Fast-forward again to MoMA, where the current exhibit is a bit didactic, a bit splashy but stylishly displayed. The chronology is broken into seven timelines and six cities. Berlin, Cologne and Hannover are represented by Max Ernst, Hans Arp, Sophie Taeuber-Arp, Hanna Hoch, John Heartfield, Johannes Baargeld, Raoul Hausman and Kurt Schwitters, whose collages are still the best example of the “challenge to painting” that German Dada had to offer. The Nazis burned some of their works and tried to destroy the rest.
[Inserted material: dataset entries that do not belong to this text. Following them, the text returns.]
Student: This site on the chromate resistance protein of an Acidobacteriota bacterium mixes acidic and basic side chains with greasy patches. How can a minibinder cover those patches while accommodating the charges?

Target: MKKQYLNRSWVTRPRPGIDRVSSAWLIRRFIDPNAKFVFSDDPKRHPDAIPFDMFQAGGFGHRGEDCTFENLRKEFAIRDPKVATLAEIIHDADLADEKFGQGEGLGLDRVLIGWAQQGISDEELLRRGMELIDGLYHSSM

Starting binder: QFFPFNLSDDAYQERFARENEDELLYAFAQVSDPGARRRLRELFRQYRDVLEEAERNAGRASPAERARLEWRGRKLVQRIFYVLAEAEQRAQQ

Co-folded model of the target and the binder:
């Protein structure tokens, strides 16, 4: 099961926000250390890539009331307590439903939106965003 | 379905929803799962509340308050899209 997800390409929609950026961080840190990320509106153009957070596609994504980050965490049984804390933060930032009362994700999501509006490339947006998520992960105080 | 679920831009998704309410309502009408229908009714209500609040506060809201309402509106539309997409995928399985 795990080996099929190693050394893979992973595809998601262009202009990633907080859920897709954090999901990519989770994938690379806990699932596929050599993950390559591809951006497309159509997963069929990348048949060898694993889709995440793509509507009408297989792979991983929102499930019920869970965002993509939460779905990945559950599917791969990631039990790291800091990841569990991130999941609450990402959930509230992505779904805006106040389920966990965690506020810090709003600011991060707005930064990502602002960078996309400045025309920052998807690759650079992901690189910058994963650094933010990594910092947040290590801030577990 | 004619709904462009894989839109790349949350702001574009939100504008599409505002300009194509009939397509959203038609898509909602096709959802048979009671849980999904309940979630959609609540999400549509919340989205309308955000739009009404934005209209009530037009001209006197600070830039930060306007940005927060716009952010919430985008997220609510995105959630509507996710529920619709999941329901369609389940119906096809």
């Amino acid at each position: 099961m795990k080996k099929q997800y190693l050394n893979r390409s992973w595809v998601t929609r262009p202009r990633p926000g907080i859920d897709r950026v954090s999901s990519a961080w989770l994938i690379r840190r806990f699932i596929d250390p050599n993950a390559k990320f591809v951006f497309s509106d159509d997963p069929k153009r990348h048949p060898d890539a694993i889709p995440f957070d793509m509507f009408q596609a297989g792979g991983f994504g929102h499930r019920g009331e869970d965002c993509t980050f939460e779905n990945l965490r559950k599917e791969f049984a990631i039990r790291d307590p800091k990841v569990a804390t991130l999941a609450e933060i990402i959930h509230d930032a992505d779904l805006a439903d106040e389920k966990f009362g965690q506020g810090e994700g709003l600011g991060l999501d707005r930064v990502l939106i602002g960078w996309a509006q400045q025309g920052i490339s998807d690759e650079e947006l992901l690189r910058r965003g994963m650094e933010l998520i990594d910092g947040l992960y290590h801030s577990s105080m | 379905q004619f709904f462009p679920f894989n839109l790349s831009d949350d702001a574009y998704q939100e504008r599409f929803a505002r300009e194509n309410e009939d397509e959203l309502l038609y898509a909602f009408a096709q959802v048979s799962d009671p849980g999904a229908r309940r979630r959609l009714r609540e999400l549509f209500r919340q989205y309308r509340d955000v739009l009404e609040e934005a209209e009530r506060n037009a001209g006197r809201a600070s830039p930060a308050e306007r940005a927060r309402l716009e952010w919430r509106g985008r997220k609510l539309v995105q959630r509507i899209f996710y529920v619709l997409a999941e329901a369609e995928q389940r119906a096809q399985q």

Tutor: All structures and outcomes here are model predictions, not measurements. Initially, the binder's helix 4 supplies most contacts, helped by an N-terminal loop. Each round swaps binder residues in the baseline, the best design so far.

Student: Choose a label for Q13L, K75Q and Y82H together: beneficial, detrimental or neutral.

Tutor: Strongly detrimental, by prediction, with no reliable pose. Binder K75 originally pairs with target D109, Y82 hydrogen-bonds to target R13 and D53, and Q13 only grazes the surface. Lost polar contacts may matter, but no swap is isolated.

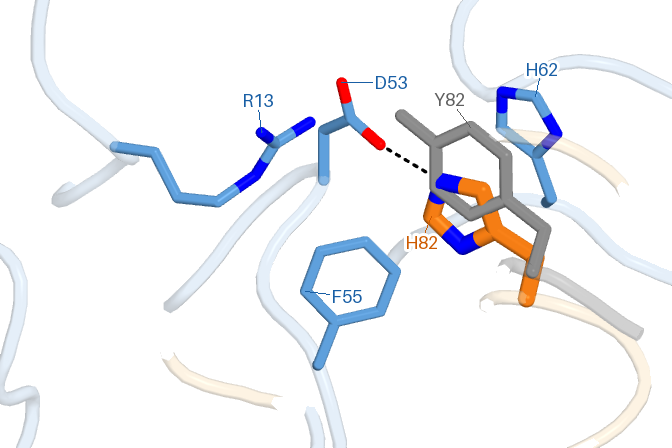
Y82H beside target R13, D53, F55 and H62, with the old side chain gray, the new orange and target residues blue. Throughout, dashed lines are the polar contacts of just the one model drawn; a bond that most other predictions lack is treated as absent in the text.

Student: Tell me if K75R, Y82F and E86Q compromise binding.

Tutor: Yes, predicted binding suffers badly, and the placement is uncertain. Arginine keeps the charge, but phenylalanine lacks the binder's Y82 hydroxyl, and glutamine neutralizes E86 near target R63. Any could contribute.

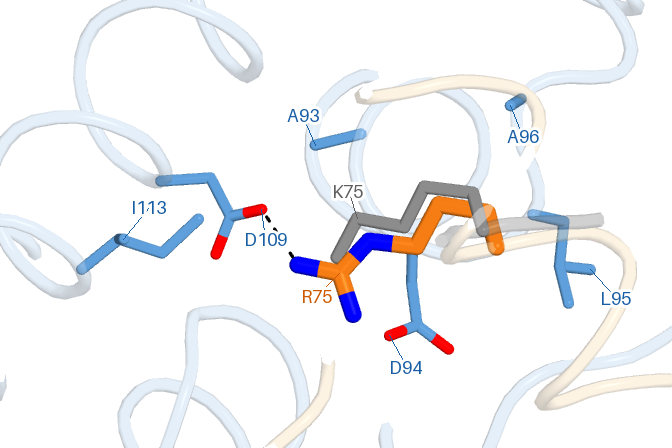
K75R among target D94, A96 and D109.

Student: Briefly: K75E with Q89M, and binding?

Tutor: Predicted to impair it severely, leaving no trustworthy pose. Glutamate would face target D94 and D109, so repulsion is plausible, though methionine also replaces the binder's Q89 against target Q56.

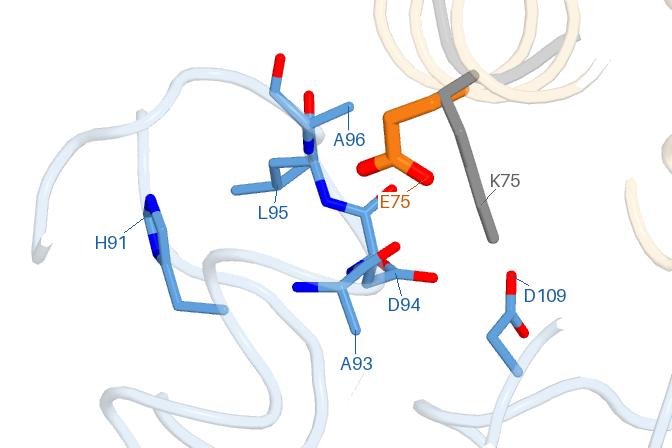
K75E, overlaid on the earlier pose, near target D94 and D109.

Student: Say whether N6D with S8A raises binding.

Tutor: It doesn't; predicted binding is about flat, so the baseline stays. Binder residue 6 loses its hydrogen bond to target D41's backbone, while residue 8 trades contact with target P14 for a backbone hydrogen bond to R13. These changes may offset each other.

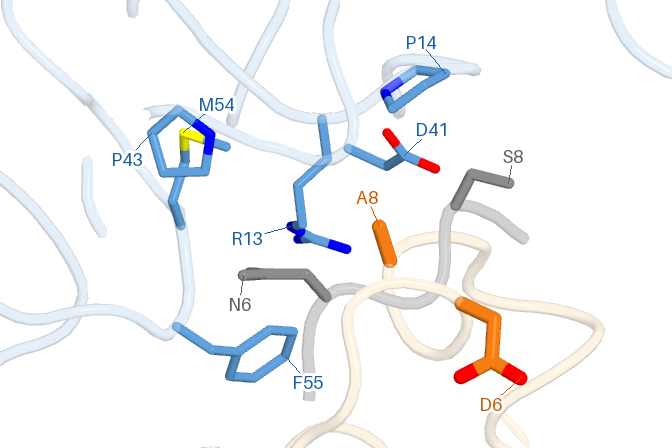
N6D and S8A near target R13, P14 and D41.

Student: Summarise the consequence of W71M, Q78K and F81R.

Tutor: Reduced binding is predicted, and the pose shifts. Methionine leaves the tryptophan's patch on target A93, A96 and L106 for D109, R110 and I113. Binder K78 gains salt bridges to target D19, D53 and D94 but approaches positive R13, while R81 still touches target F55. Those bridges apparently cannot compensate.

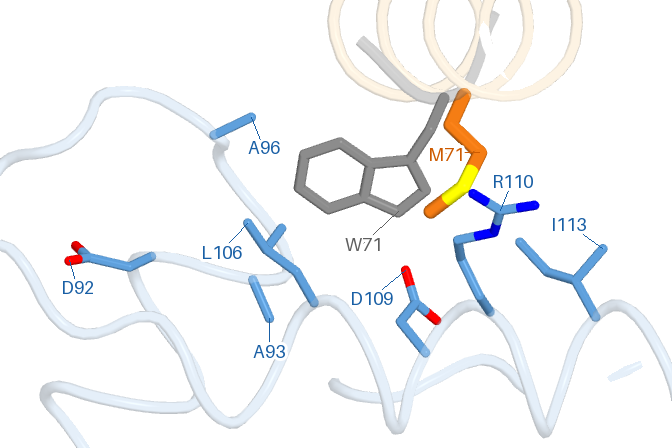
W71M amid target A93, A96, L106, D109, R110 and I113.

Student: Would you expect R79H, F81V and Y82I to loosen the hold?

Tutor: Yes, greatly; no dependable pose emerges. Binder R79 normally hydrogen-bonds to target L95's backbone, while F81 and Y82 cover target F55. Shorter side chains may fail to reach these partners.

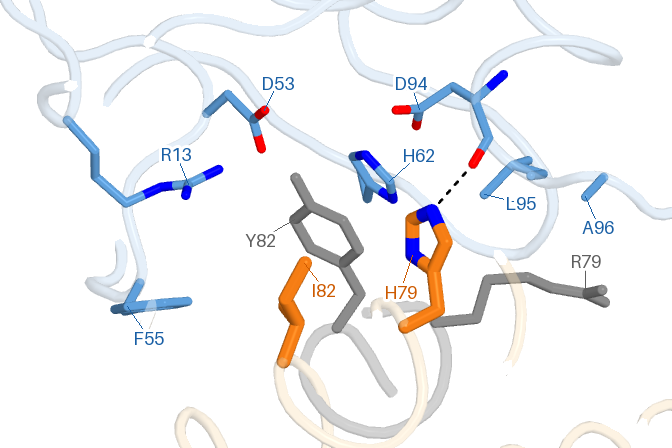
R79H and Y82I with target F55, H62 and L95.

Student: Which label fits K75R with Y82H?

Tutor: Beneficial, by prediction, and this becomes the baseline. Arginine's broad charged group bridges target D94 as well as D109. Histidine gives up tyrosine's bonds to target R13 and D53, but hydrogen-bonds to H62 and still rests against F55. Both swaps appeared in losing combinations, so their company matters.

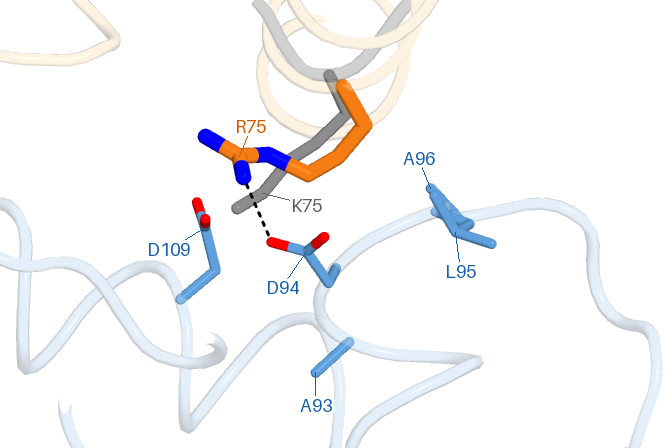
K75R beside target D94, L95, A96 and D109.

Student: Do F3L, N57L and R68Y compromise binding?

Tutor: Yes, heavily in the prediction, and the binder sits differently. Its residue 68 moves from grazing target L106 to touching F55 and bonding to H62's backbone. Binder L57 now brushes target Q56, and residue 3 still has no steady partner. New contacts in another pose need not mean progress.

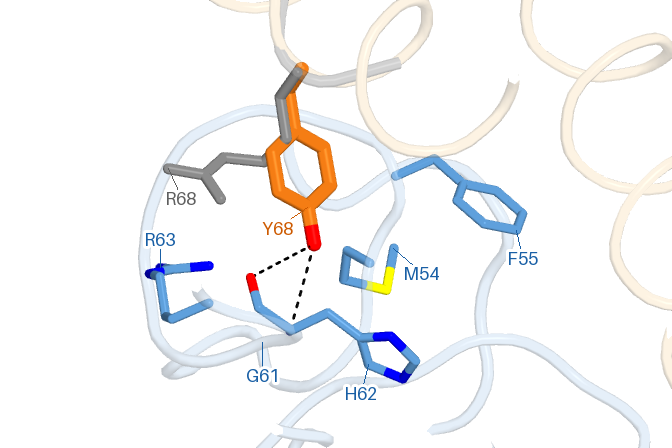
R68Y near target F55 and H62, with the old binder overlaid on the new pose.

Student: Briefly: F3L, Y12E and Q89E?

They did not succeed thanks to Hannah Höch, who buried artworks in her garden and stood vigil over hundreds of collages for many years to save them.
Jean Crotti, Man Ray, Francis Picabia and Duchamp dominated New York Dada mischief from 1913–1920, but many left New York for Paris after the Prohibition Act of 1919. Duchamp complained in a letter: “One doesn’t drink here anymore and it’s quiet, too quiet.”
But today the Dada fever is spreading in New York, and several other galleries are displaying art from that period:
Daughters of New York Dada, featuring six major women artists: Beatrice Wood, Florine Stettheimer, Clara Tice, Katherine Drier, Mina Loy and Baroness Elsa, at the Francis Naumann Gallery through July.
Hans Richter (1888–1976), Dada: Art and Anti-Art, a comprehensive overview of Richter’s career, including rarely seen work as well as his visionary films, at the Maya Stendhal Gallery through Sept. 16.
The Swiss Institute is presenting Dada sound archives of original recordings of poetry and performances through July 15.
Dada was the first art movement to create a universal avant-garde gestalt, an international language of constant radicalism. It swept away academic, fossilized theater, art, literature and music with a tsunami of spiritualism, spontaneity, chance operations, multiculturalism, invented languages, art-cinema, collage and democracy among artists. After the deluge of Dada came the modern world.